JoVE records a successful MedUni Vienna radiopharmaceutical experiment

The renowned online scientific journal JoVE videos study experiments with the aim of improving the reproducibility of biomedical experiments. The journal has now invited the Radiochemistry and Radiopharmacy working group from MedUni Vienna’s Division of Nuclear Medicine to have its Positron Emission Tomography (PET) study experiments filmed as a documentary. The team has successfully visualized the key brain receptor for appetite control by radioactively marking a molecule. However, it was known from animal experiments that this molecule does not occur in sufficient quantity in the brain. Using a cell-based method, the team has now managed to demonstrate, for the first time, that it is actually ejected.

A well-known problem in medicine, biology, immunology and the neurosciences is that, for various reasons, experiments are not always equally reproducible for all researchers. This is often due to a failure to explain the applied technology clearly and the results often deviate from the original study results. The Journal of Visualized Experiments (JoVE) is working to remedy this and offers a user-friendly platform to promote scientific exchange. JoVE documentaries usually include a detailed written description of the experimental arrangement, a video and explanatory comments from the study authors.  

Radiopharmacists Cécile Philippe and Chrysoula Vraka from the Division of Nuclear Medicine of MedUni Vienna's Department of Biomedical Imaging and Image-guided Therapy have now been invited to have a documentary made about their studies in the context of the biomedical imaging technique Positron Emission Tomography (PET), with a view to it being posted on the platform. A PET scan involves a radioactively marked substance – a so-called PET tracer – being administered to patients so that its distribution within the body can then be measured. Using such tracers, it is possible to produce a 3D visualization of certain receptors and metabolic processes in the body. The technique is primarily used in cancer diagnosis.

The aim of Philippes’ study was to visualize the receptor MCHR1, which is involved in neuronal appetite control.
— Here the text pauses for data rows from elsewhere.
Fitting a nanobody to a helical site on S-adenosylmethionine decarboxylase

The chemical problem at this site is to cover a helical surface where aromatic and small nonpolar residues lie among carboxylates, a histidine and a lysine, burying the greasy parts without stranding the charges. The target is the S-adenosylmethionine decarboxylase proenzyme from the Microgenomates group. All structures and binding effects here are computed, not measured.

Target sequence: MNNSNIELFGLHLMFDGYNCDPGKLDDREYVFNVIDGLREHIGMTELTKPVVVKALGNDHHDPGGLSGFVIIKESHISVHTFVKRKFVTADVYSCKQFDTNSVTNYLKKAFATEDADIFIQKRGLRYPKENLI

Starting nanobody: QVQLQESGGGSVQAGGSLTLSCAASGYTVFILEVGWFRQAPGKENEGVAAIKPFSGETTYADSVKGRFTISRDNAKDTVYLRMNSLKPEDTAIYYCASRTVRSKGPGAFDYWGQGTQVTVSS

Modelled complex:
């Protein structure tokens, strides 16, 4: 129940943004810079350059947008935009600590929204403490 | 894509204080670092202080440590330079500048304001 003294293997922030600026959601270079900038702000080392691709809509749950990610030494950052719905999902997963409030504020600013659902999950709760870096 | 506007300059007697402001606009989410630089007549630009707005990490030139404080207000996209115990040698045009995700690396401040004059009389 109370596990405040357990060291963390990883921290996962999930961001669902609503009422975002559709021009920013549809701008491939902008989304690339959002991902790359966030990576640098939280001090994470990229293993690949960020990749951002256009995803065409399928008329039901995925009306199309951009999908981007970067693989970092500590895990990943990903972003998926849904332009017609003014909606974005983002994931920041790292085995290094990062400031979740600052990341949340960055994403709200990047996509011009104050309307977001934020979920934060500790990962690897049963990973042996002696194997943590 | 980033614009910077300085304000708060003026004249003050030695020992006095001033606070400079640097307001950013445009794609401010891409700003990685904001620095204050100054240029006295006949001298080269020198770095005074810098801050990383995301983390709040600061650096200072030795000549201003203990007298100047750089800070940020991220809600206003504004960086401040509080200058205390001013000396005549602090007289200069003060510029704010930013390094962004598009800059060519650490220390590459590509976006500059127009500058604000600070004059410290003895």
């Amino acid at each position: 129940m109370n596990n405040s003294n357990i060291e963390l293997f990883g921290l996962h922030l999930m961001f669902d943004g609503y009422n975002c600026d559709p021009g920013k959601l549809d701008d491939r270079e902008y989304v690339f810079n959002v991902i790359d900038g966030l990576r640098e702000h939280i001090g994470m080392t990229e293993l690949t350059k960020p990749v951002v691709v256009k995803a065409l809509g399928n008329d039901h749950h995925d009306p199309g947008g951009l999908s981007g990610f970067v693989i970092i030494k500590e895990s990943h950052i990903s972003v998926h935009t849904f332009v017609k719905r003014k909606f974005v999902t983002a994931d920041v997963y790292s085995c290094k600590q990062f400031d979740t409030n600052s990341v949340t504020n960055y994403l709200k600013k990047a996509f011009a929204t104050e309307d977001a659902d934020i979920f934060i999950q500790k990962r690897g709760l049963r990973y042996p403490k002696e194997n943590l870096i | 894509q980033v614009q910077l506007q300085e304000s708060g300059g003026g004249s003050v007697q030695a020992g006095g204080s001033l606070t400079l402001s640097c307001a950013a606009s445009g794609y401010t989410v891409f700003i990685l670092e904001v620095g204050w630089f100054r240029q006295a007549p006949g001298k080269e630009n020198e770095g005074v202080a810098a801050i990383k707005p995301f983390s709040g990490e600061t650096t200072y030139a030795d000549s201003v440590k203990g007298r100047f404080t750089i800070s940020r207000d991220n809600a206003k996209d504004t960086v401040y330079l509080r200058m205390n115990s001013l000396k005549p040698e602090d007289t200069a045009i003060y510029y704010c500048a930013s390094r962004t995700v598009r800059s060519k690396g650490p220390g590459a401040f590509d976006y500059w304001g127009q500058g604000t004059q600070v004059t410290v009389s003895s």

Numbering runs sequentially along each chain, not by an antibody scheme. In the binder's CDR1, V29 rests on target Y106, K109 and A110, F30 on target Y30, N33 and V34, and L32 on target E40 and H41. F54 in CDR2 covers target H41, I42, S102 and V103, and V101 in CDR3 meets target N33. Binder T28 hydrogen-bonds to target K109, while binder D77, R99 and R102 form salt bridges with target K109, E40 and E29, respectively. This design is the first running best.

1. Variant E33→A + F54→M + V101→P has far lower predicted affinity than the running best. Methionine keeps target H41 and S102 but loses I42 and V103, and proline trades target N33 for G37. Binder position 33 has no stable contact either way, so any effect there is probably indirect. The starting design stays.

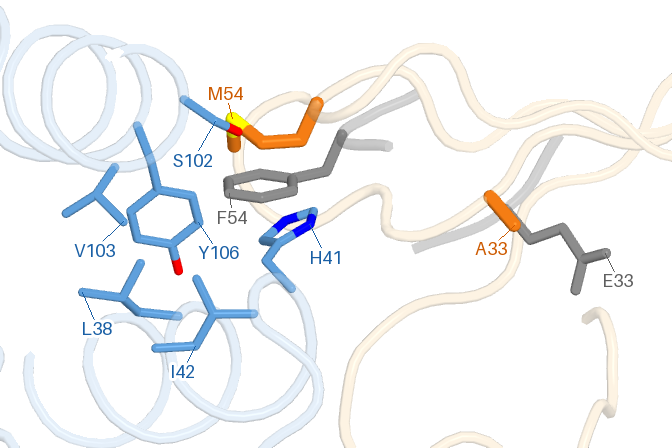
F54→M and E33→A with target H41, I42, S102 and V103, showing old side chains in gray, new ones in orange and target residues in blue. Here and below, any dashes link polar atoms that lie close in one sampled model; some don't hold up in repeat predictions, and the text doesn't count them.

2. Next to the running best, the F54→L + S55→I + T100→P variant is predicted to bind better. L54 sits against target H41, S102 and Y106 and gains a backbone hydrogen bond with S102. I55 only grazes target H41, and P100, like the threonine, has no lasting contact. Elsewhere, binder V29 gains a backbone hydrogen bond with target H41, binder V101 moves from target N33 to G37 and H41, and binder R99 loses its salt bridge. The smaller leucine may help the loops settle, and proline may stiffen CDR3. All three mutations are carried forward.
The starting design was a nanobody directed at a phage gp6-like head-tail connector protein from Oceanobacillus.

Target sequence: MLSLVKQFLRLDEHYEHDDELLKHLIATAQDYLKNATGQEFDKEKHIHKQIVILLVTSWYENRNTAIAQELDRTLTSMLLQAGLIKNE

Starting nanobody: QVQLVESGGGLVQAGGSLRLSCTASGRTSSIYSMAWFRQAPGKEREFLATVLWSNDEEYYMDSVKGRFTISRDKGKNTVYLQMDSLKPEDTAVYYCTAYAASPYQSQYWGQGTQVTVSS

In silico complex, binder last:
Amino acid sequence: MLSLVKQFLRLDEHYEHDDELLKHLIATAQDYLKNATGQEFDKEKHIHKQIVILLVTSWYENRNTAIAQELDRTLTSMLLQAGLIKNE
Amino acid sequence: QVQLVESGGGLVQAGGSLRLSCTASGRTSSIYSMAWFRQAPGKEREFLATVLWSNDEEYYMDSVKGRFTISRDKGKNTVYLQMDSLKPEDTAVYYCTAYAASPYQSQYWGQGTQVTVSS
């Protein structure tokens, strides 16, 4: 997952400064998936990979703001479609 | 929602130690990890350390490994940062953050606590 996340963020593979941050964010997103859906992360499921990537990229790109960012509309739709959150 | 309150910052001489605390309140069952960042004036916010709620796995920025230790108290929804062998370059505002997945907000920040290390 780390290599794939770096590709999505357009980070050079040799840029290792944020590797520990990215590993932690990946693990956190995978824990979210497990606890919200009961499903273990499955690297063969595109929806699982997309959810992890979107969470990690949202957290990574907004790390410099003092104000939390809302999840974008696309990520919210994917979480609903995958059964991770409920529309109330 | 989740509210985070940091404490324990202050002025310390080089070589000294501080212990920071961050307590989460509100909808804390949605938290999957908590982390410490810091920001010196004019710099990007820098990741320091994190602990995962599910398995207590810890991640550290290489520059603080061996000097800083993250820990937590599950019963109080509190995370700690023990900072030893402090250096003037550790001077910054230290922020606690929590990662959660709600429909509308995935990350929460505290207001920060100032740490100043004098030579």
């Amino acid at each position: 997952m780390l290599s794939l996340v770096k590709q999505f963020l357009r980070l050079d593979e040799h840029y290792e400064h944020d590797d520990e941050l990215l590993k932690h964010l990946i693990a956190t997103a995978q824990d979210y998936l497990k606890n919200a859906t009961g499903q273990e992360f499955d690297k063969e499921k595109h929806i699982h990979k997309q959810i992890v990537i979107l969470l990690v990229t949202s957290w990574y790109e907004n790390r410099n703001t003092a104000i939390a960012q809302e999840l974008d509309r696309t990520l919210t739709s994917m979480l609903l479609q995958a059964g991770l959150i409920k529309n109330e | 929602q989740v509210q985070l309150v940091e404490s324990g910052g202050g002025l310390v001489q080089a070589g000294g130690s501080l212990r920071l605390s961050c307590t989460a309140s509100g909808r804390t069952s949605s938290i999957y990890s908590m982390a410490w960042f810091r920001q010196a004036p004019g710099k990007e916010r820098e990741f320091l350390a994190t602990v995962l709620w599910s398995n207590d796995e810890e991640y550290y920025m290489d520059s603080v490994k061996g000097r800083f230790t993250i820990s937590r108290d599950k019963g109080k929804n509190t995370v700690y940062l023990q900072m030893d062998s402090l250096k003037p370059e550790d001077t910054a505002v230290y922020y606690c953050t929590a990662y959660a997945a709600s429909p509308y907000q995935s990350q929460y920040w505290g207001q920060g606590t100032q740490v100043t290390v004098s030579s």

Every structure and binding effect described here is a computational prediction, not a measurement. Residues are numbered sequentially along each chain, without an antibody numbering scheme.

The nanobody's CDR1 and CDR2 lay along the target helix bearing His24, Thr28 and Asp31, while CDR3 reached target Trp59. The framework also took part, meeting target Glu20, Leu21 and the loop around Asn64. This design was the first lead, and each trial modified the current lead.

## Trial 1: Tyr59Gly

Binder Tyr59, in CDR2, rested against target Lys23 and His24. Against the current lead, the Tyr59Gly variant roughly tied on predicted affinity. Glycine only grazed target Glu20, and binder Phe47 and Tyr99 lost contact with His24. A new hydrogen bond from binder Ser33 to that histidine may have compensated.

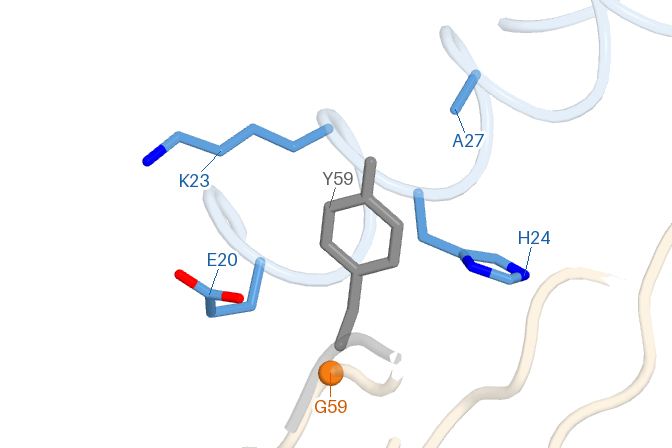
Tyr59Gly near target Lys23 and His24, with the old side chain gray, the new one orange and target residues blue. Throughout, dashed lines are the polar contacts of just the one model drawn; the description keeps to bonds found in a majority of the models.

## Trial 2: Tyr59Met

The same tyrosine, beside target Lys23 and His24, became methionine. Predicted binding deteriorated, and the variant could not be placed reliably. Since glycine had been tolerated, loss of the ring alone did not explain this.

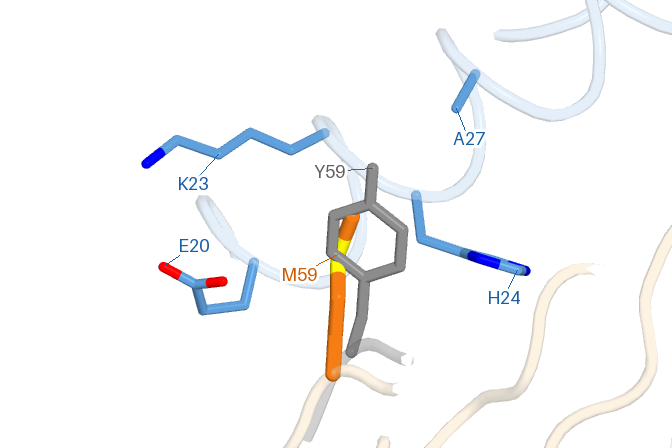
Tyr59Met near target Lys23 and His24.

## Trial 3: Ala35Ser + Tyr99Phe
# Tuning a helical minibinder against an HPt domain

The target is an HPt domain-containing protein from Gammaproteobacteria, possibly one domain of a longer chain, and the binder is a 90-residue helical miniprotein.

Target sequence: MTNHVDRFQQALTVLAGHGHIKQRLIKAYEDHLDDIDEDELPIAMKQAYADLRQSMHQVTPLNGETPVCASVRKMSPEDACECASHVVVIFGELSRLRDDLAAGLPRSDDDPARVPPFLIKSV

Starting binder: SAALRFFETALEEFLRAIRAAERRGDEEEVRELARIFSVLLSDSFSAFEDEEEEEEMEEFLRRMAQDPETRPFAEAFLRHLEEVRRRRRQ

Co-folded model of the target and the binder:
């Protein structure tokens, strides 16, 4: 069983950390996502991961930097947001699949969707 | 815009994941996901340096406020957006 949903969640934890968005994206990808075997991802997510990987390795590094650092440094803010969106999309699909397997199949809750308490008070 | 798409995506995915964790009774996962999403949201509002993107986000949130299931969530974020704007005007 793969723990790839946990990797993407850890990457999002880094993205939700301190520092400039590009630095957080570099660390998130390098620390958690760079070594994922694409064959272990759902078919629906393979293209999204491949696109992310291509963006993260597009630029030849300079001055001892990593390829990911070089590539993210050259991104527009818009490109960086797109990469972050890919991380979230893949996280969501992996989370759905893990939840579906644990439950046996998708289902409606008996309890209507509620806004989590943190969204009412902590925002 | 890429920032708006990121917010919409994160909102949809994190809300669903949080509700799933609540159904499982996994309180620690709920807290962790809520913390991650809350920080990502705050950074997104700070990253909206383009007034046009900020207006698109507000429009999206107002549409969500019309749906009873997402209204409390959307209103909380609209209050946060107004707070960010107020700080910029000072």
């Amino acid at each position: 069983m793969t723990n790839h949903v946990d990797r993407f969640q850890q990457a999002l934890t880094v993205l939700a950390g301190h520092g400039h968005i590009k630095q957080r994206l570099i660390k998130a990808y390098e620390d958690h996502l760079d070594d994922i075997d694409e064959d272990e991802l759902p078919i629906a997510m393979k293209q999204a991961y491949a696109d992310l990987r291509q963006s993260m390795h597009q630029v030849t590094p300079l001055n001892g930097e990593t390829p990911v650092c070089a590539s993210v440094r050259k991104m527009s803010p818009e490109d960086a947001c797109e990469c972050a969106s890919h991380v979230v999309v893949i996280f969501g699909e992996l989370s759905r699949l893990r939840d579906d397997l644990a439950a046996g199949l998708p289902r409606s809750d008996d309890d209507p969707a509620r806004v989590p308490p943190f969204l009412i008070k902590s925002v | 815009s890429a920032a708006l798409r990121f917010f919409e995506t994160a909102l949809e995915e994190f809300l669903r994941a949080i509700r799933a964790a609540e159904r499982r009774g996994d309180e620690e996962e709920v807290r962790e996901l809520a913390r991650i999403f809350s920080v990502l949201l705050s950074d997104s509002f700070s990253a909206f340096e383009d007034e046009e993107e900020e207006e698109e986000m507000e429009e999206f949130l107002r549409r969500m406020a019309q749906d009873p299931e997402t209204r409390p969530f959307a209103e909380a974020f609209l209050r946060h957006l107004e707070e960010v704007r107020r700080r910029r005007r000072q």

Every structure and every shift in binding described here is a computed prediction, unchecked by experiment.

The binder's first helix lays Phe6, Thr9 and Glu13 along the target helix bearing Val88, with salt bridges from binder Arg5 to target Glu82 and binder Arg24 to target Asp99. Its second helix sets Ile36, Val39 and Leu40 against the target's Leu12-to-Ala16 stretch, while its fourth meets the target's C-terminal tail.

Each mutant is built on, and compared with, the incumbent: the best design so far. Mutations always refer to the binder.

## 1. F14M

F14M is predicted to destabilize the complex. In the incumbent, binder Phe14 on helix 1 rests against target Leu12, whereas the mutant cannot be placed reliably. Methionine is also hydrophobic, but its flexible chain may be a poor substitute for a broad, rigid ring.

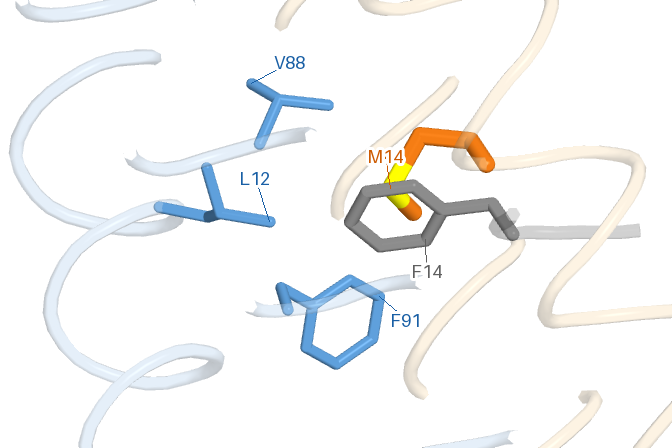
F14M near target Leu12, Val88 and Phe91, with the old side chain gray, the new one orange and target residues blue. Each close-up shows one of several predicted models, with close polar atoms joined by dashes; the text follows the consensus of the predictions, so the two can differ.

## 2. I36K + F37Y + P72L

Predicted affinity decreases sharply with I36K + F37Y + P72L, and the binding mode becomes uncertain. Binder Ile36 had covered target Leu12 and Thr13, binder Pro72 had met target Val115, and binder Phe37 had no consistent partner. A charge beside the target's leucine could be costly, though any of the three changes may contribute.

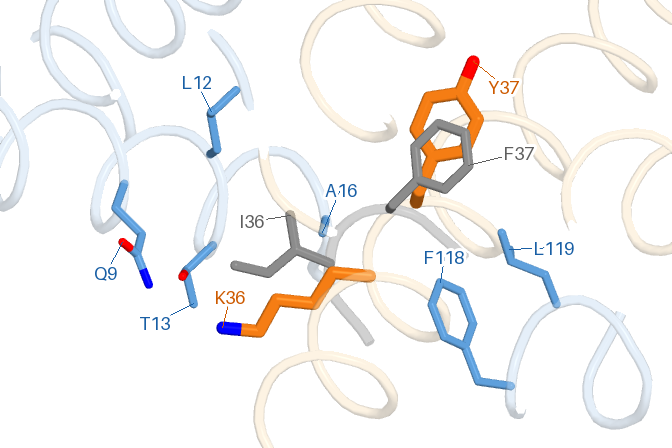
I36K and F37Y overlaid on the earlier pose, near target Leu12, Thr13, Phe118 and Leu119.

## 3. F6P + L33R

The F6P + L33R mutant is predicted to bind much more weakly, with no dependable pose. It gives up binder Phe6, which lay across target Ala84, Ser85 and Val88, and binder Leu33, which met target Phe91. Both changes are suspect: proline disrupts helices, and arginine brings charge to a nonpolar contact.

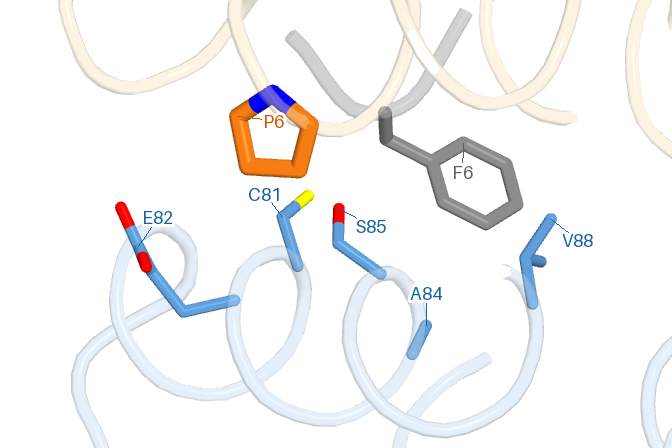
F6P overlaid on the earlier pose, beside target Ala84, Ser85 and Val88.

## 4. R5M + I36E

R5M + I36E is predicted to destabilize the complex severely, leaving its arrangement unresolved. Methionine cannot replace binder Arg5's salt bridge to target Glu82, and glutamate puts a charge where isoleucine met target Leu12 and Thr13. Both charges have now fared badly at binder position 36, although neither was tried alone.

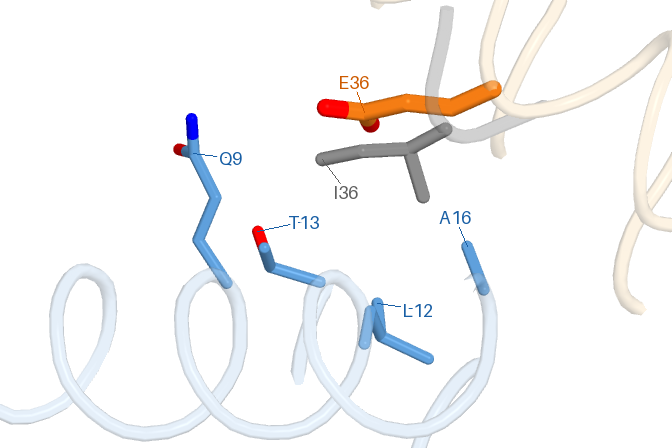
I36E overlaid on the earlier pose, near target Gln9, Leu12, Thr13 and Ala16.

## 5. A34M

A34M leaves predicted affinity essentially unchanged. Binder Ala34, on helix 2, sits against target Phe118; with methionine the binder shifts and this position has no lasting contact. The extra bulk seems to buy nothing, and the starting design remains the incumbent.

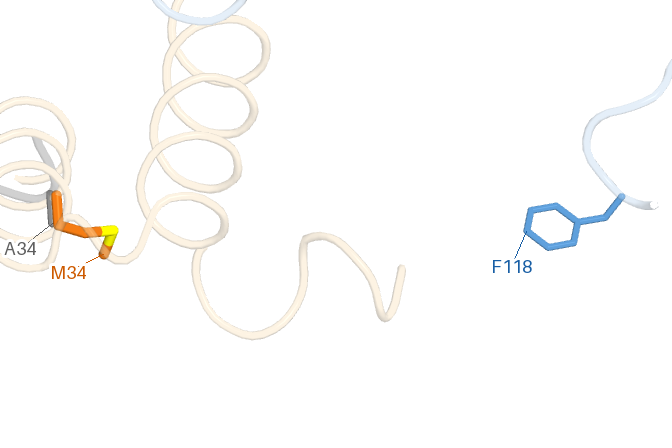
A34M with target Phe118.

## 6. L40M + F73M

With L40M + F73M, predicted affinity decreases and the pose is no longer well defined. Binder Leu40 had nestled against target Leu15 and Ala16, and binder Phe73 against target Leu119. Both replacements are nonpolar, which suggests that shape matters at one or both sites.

She succeeded in doing this by developing the radioactive molecule SNAP-7941 as the first PET tracer that can be used to visualize the receptor in question. The problem was that it had been assumed, from animal experiments, that, although SNAP-7941 finds its way into the brain, not enough of it is retained there. This is due to the Blood-Brain Barrier (BBB) that every organism has to defend itself against foreign substances. This stops potentially harmful substances as they pass from the bloodstream into the brain and transports them back out again. This is done by so-called efflux transporters at the BBB, which act a bit like revolving doors. Despite successfully passing over, undesirable molecules – in this case SNAP-7941 – are turned back again and ejected into the bloodstream.

Vraka has now developed a new method using a cell-based model from canine kidney cells, which have similar properties to those of the BBB and has, for the first time, managed to show that the SNAP-7941 PET tracer is actually a substance that is discharged back out of the brain. This therefore enabled the functional capability of this model to be demonstrated. These research results are important, because ejection is a common problem in the development phase of tracers for brain imaging and is normally only identified in animal experiments. Another aim of this method development was therefore to be able to reduce the number of animal experiments in future.

The video shows the preparation of the radioactive SNAP-7941 and how the quality of this PET tracer is checked. It also shows the experimental method used to demonstrate the mechanism for transporting the SNAP-7941 PET tracer out of the brain.